▶ [The input]
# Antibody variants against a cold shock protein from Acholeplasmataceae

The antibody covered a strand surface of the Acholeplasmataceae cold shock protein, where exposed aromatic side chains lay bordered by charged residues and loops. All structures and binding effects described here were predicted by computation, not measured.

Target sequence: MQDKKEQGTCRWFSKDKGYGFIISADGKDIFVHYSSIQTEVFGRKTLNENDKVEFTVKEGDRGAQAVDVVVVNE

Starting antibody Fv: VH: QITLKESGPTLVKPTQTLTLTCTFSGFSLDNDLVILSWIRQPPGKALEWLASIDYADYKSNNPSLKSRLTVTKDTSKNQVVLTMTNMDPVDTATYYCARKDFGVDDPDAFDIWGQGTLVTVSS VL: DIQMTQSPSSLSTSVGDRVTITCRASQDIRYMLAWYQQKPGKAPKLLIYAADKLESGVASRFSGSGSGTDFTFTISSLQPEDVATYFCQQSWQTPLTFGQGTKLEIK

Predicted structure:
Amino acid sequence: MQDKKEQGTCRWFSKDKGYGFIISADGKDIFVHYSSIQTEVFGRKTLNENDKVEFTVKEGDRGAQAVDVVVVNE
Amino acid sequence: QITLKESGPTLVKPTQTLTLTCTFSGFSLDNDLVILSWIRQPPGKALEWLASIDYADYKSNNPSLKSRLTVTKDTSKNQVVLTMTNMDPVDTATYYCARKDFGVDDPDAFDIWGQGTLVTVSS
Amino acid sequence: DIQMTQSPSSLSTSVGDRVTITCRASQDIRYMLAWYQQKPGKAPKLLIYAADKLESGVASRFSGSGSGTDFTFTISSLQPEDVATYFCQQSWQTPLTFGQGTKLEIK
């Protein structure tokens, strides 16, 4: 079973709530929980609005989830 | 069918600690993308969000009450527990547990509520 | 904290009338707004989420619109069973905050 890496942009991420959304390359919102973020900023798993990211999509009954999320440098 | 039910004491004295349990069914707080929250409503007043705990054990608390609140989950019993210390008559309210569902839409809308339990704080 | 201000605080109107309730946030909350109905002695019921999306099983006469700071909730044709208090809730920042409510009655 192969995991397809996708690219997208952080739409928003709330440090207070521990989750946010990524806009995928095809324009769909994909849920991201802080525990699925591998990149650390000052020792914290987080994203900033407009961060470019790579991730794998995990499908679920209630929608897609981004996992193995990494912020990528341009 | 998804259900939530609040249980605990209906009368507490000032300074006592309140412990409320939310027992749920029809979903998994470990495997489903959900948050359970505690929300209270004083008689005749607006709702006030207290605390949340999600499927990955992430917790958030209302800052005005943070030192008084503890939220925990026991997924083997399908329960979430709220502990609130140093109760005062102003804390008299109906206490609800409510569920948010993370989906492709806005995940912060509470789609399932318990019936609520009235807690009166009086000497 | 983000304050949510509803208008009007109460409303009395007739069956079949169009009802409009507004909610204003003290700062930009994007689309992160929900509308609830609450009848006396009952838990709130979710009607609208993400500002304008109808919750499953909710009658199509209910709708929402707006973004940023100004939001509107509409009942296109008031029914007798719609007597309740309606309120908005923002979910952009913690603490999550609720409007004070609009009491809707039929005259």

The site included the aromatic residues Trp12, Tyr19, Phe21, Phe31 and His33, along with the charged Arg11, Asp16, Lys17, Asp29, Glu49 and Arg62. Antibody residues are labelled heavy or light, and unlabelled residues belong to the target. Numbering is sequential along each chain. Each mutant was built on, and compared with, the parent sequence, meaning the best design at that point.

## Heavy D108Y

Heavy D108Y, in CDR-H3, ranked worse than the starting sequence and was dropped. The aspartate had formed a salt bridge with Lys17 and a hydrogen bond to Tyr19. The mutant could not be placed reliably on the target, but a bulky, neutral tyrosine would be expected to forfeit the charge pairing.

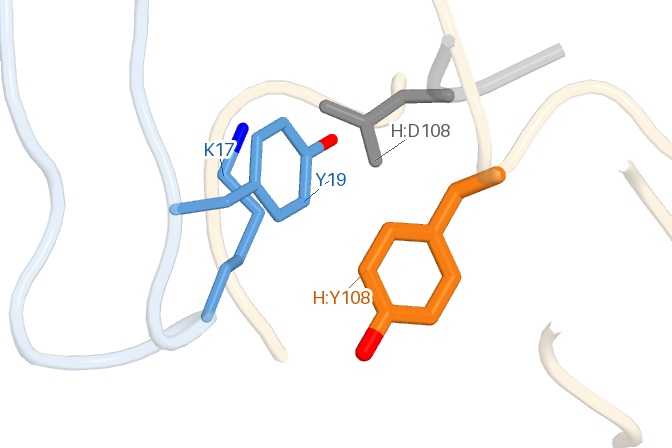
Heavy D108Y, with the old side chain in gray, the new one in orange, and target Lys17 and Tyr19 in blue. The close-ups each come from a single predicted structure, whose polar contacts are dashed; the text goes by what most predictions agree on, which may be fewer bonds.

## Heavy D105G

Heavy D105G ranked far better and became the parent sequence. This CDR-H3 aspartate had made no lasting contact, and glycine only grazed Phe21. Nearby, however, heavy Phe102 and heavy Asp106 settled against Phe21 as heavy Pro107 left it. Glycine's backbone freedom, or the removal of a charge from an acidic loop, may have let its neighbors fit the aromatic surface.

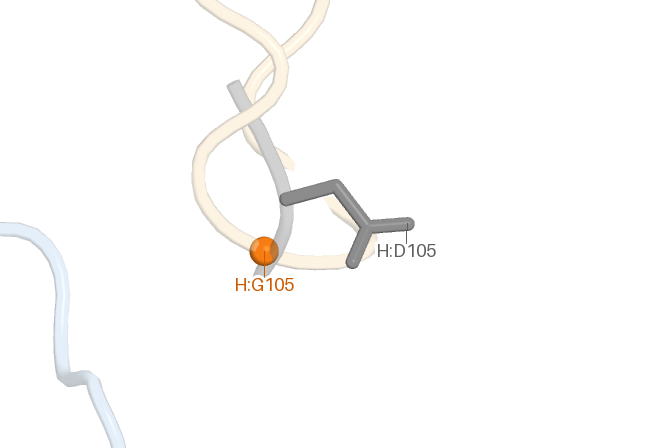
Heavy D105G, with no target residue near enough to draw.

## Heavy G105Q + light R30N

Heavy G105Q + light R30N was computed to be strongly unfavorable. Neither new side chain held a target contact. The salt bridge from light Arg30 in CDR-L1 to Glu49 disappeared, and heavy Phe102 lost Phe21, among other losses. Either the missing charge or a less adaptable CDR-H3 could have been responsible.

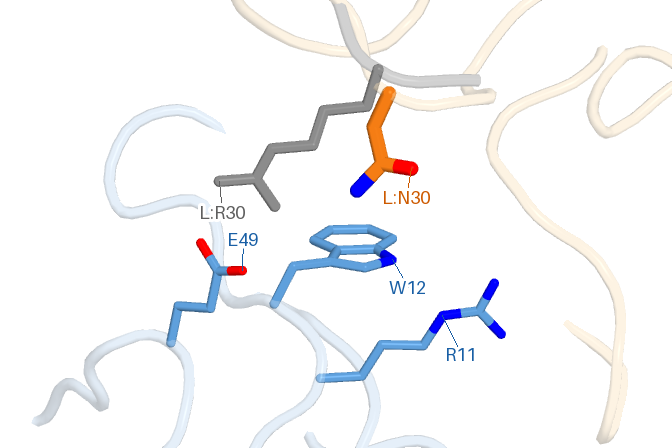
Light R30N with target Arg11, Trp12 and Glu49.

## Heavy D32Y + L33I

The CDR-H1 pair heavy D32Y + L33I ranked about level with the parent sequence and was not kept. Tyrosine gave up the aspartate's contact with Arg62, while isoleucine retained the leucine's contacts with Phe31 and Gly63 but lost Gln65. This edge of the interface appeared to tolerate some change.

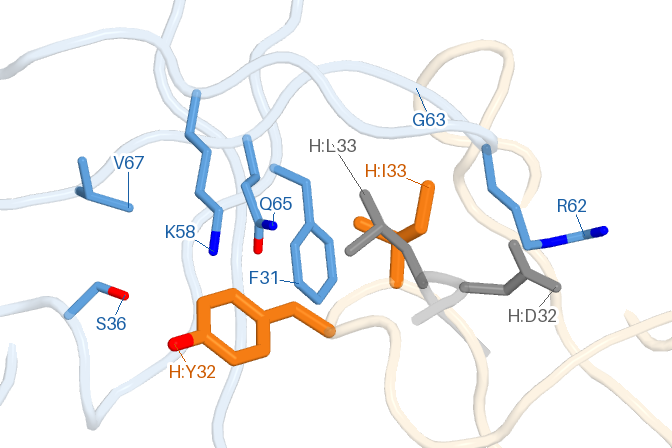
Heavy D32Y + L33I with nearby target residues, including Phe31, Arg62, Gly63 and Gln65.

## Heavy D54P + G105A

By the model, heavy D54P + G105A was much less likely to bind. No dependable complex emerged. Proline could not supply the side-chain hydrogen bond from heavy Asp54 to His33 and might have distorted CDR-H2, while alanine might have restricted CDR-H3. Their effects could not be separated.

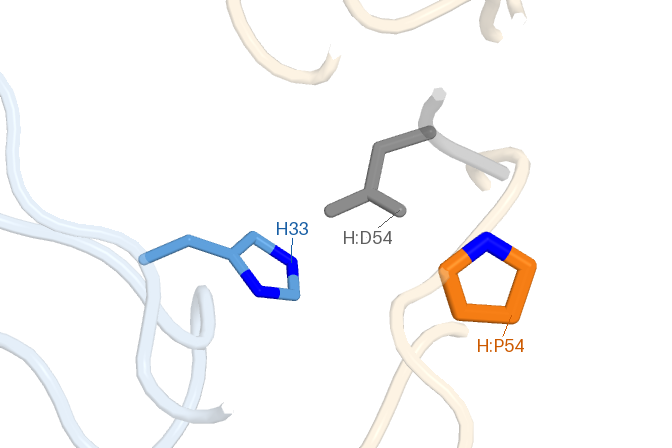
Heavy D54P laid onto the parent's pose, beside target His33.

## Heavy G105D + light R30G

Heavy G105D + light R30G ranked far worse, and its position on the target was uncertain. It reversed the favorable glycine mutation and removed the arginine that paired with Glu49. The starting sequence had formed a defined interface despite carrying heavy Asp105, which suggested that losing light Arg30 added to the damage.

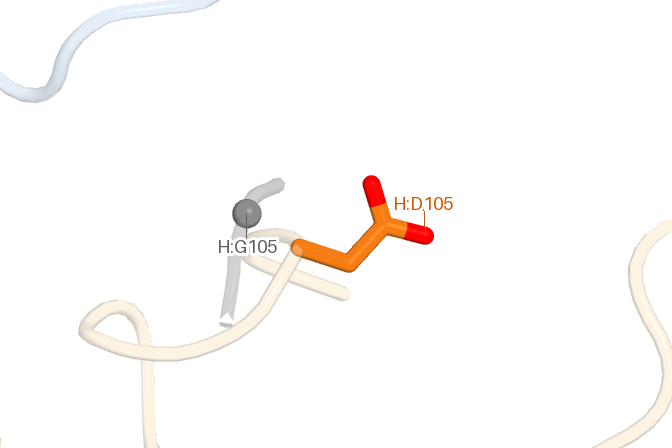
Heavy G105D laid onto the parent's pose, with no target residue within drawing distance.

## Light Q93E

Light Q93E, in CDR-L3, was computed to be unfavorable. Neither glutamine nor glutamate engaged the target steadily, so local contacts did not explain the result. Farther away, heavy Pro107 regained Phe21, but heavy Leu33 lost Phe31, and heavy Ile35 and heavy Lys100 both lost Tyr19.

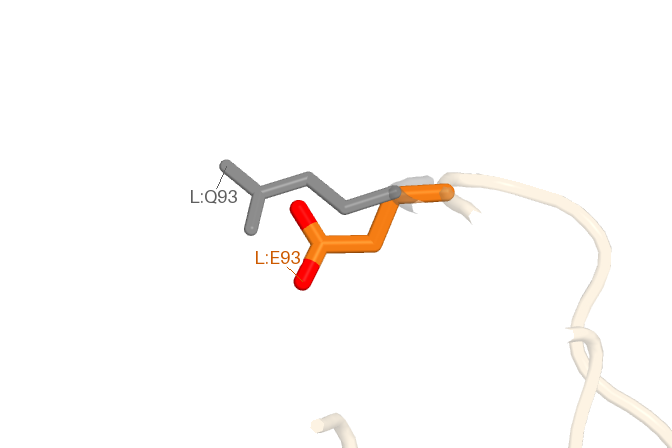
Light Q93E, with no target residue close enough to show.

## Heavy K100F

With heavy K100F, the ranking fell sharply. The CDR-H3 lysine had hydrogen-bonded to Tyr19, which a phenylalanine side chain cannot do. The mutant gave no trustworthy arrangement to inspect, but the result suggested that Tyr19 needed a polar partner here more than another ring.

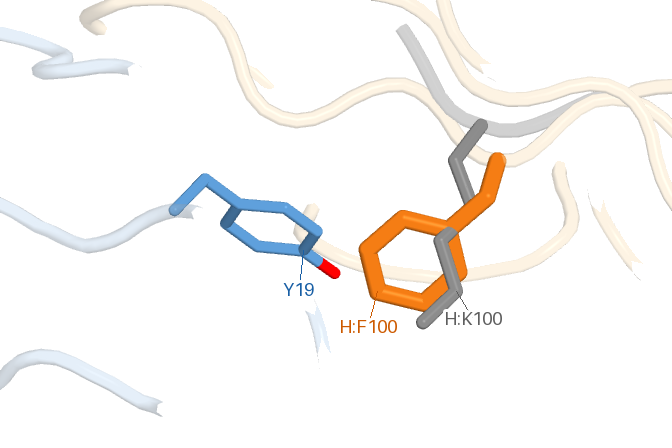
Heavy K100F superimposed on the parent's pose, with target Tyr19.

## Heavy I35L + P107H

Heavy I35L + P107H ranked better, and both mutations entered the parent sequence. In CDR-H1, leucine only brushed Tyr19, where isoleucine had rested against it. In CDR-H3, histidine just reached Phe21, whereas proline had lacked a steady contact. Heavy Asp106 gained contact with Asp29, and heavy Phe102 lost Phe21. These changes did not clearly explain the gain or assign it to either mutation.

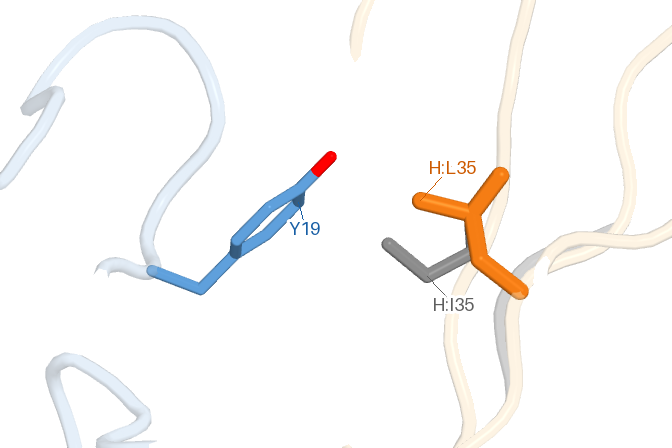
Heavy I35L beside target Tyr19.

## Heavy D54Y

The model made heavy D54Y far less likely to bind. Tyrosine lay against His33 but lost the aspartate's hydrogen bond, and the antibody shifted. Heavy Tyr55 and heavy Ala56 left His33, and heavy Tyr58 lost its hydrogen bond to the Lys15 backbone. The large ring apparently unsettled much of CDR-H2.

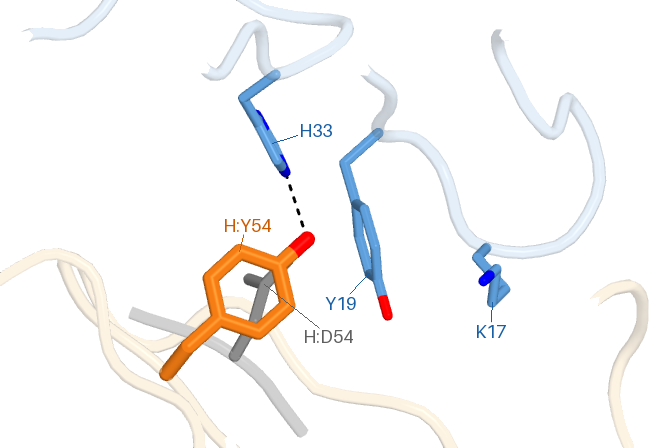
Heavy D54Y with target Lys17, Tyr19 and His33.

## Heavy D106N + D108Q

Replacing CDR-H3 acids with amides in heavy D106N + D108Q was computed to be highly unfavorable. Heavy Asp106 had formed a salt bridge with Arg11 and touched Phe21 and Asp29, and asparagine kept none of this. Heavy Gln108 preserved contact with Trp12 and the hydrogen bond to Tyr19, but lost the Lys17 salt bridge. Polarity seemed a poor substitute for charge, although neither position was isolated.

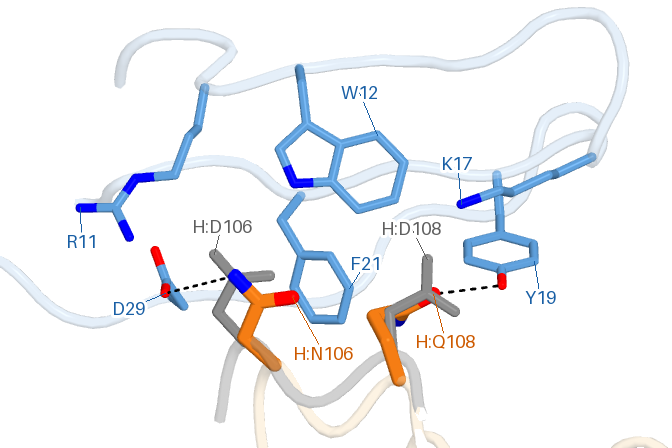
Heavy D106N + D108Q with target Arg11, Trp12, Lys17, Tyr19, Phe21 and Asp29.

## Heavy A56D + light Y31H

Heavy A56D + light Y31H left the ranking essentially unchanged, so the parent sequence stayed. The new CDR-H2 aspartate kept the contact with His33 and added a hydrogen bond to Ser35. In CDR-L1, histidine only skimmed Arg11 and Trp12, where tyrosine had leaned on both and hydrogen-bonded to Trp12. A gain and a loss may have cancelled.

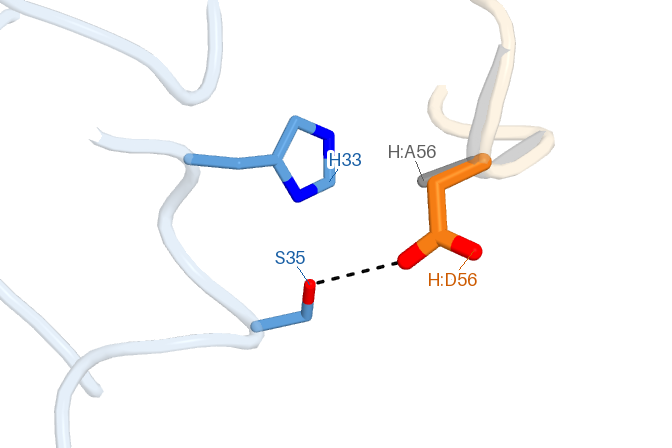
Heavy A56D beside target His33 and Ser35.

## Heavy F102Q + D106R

▶ [Exercise directions] Which lines above contain the word "mutant"? List them.

▶ [Exercise solution]
The site included the aromatic residues Trp12, Tyr19, Phe21, Phe31 and His33, along with the charged Arg11, Asp16, Lys17, Asp29, Glu49 and Arg62. Antibody residues are labelled heavy or light, and unlabelled residues belong to the target. Numbering is sequential along each chain. Each mutant was built on, and compared with, the parent sequence, meaning the best design at that point.
Heavy D108Y, in CDR-H3, ranked worse than the starting sequence and was dropped. The aspartate had formed a salt bridge with Lys17 and a hydrogen bond to Tyr19. The mutant could not be placed reliably on the target, but a bulky, neutral tyrosine would be expected to forfeit the charge pairing.
With heavy K100F, the ranking fell sharply. The CDR-H3 lysine had hydrogen-bonded to Tyr19, which a phenylalanine side chain cannot do. The mutant gave no trustworthy arrangement to inspect, but the result suggested that Tyr19 needed a polar partner here more than another ring.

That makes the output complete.